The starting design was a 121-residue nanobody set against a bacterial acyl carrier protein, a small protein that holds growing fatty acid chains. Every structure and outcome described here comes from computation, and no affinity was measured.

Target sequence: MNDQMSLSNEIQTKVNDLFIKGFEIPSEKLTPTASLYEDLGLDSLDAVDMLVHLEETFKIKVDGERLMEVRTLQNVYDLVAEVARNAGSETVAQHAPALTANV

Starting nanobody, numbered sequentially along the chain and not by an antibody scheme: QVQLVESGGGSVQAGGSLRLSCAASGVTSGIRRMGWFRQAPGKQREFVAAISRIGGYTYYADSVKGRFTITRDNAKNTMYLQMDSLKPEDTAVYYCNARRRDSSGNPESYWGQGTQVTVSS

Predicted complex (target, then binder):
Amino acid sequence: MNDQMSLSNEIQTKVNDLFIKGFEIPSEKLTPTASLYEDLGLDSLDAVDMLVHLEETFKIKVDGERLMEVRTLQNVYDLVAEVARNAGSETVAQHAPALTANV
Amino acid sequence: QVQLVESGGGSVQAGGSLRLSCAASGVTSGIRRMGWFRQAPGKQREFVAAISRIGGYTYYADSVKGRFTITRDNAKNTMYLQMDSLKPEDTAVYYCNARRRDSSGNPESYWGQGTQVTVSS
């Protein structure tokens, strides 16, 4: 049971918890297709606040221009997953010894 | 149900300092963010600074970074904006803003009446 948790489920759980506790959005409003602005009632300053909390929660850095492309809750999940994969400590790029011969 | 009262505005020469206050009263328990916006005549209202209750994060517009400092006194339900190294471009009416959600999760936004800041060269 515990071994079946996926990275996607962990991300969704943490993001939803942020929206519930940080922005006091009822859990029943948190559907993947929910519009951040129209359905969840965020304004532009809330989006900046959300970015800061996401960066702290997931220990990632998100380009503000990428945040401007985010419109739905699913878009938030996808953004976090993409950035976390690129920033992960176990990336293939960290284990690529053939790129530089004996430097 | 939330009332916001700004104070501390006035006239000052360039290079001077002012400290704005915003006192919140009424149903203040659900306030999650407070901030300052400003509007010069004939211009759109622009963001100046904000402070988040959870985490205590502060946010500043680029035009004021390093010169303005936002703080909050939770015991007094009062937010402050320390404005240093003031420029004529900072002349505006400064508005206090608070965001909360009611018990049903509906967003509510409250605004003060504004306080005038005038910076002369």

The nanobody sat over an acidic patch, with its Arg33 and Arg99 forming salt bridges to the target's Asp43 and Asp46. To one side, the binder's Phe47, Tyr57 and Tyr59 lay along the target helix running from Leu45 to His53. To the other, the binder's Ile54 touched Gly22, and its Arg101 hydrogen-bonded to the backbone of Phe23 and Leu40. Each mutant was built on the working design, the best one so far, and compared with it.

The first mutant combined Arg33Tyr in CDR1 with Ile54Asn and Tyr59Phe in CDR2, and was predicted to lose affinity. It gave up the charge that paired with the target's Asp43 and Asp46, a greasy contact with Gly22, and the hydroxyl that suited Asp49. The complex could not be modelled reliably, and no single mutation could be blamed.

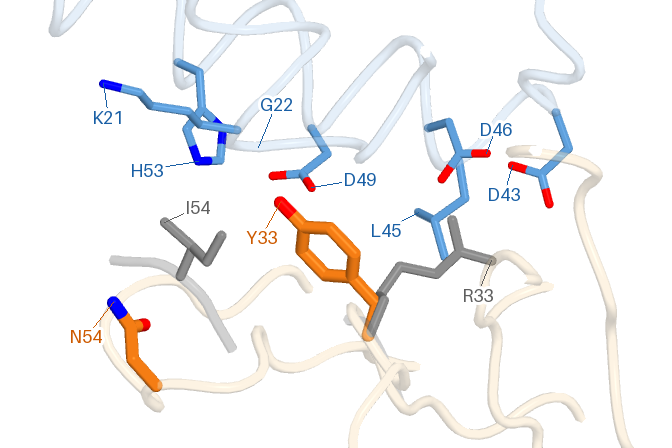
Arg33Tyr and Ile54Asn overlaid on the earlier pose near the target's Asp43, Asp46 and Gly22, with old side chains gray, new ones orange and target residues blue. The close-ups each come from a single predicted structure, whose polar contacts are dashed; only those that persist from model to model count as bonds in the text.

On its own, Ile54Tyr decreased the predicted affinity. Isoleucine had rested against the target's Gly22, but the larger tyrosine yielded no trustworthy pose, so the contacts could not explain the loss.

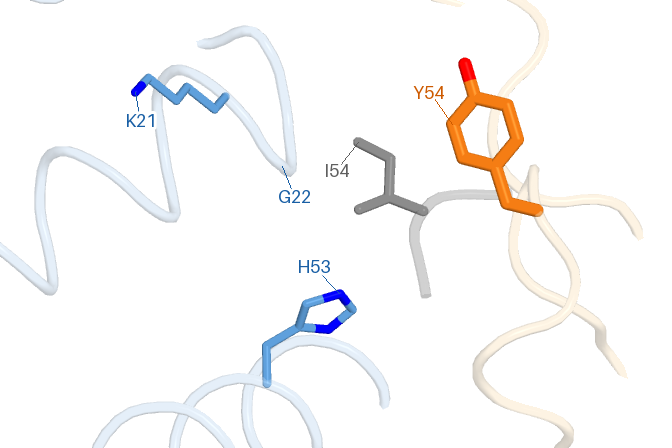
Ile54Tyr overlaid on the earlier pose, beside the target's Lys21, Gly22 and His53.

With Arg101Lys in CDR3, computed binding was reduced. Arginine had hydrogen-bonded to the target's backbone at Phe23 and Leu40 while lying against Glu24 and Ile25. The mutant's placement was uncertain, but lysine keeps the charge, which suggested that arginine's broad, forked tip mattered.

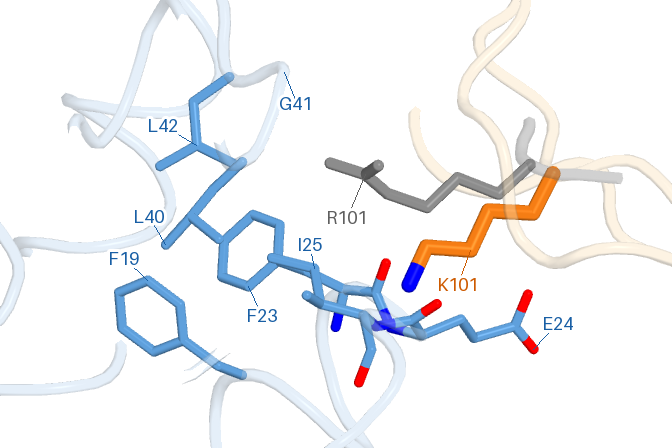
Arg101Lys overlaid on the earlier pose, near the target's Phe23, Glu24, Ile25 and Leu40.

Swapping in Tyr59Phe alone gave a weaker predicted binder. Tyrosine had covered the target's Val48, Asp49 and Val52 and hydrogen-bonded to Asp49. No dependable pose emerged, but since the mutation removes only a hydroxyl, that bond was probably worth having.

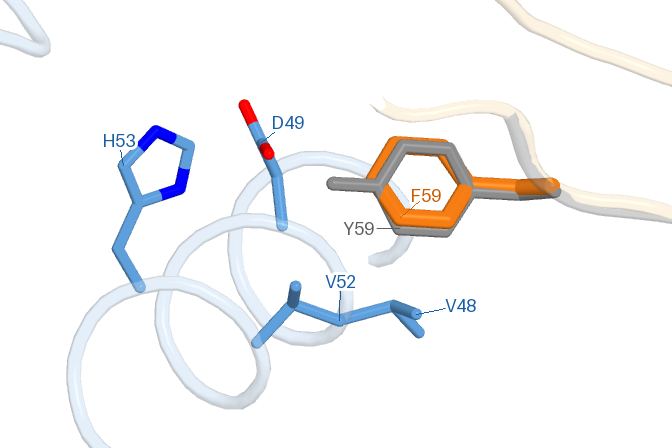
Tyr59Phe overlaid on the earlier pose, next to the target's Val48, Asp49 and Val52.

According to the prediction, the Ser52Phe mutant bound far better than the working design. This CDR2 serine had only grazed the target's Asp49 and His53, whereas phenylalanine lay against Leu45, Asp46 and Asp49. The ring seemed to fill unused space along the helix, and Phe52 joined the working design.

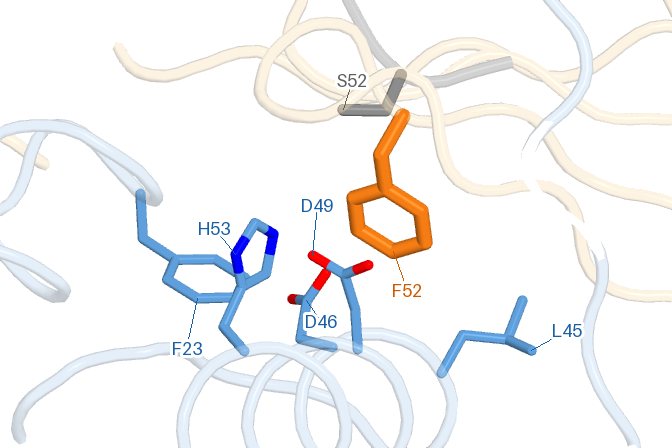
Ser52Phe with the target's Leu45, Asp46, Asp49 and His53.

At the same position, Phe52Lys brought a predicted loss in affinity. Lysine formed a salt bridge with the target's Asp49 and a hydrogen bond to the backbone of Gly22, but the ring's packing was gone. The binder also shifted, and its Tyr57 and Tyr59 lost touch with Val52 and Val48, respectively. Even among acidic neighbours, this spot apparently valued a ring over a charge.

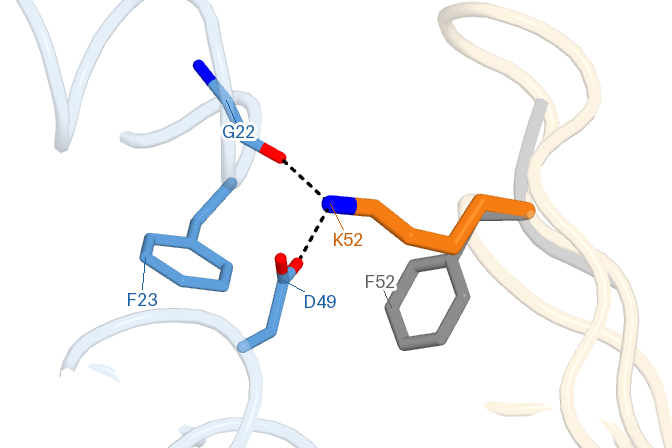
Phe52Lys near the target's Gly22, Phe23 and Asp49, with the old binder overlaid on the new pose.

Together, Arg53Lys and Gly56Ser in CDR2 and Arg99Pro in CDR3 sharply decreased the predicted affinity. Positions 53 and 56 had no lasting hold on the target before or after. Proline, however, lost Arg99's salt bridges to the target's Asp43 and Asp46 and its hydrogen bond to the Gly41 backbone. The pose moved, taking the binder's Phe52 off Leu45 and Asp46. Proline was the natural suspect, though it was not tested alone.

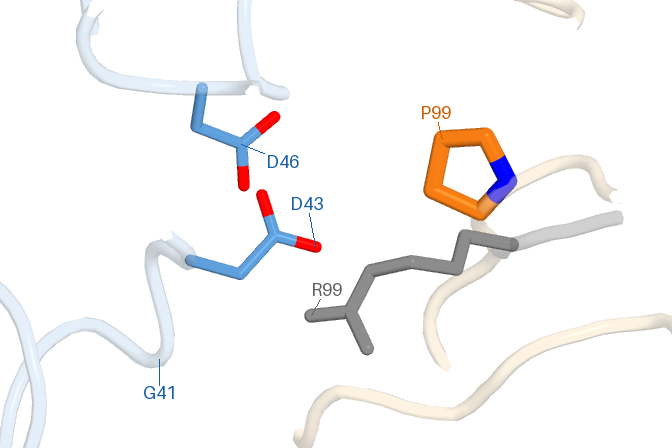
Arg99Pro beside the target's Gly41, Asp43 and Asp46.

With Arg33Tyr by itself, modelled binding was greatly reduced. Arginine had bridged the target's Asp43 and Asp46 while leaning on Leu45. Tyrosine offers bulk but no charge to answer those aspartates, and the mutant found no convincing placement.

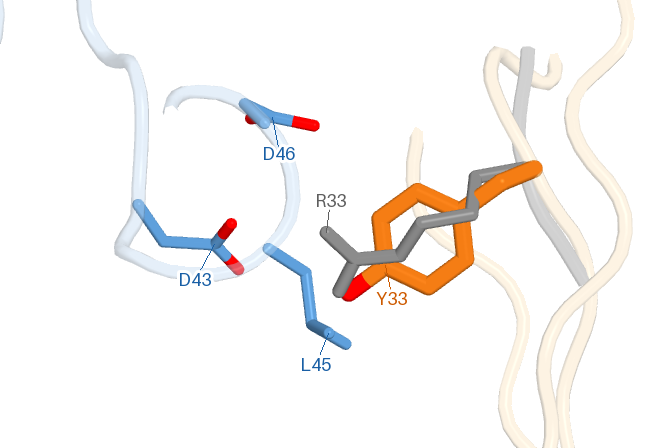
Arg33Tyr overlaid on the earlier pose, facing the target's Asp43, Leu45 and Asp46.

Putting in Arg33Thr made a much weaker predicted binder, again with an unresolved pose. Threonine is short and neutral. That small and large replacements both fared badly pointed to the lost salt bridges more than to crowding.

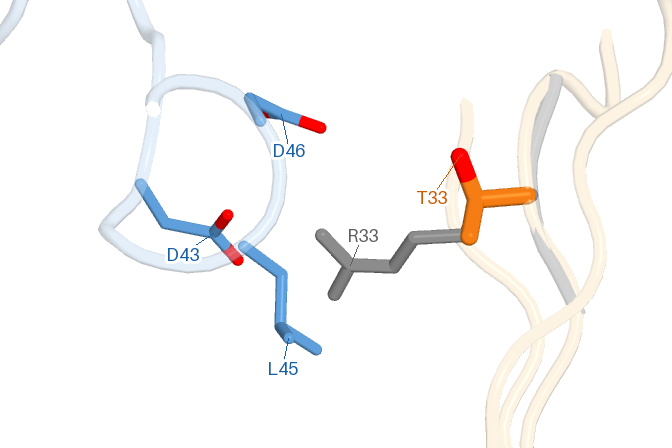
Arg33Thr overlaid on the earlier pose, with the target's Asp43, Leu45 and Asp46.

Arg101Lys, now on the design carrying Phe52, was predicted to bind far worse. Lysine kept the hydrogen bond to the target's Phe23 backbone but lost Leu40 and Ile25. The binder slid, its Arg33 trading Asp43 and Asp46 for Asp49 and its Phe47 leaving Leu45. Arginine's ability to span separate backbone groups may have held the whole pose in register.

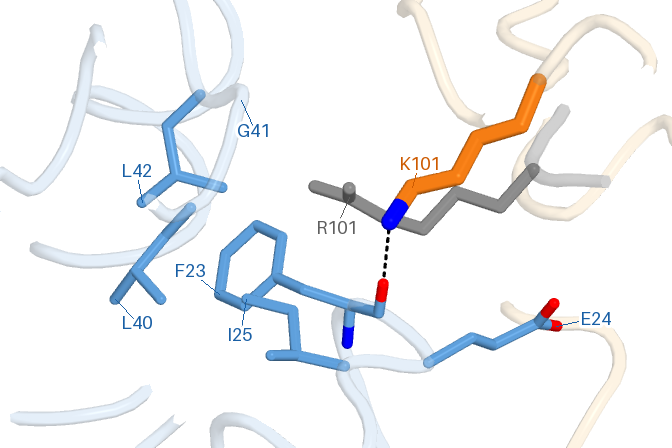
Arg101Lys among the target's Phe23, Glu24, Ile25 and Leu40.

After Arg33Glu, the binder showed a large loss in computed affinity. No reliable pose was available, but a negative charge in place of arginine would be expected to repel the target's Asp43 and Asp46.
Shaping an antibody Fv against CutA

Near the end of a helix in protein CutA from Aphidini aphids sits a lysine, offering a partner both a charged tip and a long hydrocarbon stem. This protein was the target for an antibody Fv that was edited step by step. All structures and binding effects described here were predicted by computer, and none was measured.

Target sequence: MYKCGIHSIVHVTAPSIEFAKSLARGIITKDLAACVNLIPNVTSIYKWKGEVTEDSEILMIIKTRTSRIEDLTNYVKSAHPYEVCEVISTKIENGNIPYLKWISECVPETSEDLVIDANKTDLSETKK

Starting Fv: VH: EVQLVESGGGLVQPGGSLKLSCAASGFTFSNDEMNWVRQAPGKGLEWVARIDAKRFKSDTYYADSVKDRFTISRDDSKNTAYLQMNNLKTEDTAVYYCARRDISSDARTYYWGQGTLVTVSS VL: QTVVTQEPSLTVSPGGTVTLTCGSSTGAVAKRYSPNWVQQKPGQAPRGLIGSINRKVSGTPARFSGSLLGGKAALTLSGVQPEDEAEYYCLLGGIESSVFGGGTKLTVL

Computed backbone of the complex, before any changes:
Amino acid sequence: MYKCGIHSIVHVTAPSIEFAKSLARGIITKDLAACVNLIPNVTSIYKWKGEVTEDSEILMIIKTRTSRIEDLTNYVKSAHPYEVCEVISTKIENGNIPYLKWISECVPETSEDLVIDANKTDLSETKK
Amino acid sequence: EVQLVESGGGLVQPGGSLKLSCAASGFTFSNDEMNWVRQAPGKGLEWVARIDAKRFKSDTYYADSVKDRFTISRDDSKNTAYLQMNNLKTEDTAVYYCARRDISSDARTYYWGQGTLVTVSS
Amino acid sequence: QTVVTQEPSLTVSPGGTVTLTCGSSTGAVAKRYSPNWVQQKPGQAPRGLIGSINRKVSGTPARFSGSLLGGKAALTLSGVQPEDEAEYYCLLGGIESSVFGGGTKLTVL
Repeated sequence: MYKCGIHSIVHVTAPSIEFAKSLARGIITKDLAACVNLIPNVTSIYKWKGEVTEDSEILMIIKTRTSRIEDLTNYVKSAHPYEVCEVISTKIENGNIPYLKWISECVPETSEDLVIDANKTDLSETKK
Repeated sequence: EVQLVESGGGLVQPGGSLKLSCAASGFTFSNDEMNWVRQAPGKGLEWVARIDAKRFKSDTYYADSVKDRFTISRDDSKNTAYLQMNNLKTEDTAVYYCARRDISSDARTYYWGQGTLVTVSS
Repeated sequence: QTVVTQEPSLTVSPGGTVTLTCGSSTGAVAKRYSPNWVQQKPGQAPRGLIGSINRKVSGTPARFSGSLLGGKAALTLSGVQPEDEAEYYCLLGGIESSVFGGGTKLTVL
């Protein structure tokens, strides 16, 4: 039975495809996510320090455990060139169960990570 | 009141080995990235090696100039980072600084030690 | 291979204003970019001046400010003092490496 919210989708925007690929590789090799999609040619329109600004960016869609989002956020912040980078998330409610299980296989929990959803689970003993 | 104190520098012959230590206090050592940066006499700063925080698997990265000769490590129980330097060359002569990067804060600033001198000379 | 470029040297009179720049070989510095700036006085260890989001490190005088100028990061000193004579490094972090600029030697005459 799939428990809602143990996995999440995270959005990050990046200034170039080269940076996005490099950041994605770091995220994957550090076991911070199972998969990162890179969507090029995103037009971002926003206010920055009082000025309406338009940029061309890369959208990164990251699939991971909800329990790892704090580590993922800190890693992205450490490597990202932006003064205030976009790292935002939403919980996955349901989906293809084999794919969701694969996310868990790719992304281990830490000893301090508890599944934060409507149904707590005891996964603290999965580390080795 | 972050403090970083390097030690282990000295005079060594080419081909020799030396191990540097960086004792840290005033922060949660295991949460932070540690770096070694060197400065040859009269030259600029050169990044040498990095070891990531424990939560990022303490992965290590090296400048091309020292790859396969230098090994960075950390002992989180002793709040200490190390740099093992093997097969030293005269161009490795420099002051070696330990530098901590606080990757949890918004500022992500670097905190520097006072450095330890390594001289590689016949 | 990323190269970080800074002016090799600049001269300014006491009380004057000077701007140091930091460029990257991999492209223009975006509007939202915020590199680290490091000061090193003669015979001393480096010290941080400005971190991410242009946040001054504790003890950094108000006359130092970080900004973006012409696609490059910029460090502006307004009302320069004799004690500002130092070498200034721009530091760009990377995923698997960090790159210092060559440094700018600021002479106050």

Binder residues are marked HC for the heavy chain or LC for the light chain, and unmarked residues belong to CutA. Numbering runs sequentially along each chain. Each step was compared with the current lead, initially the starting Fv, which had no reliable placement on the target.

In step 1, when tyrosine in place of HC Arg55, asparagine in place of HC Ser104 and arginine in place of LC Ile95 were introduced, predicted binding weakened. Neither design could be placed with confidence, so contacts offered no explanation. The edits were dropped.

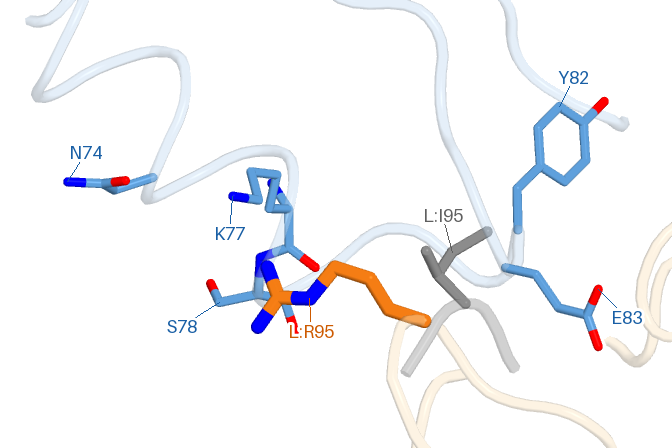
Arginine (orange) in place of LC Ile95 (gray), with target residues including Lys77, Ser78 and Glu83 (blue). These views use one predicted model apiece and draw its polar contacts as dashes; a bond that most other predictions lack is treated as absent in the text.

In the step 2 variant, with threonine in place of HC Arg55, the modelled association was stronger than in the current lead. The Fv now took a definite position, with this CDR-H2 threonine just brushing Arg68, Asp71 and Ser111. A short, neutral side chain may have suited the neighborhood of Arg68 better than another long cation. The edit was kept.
━━━━━━━━━━━━━━━━
THE PROBLEM: Make an exact copy of the lines above, beginning with the line with "Arg101Lys, now on" and ending with the line with "Arg101Lys among the", and keep the pictures out of it.

EXPECTED OUTPUT:
Arg101Lys, now on the design carrying Phe52, was predicted to bind far worse. Lysine kept the hydrogen bond to the target's Phe23 backbone but lost Leu40 and Ile25. The binder slid, its Arg33 trading Asp43 and Asp46 for Asp49 and its Phe47 leaving Leu45. Arginine's ability to span separate backbone groups may have held the whole pose in register.

Arg101Lys among the target's Phe23, Glu24, Ile25 and Leu40.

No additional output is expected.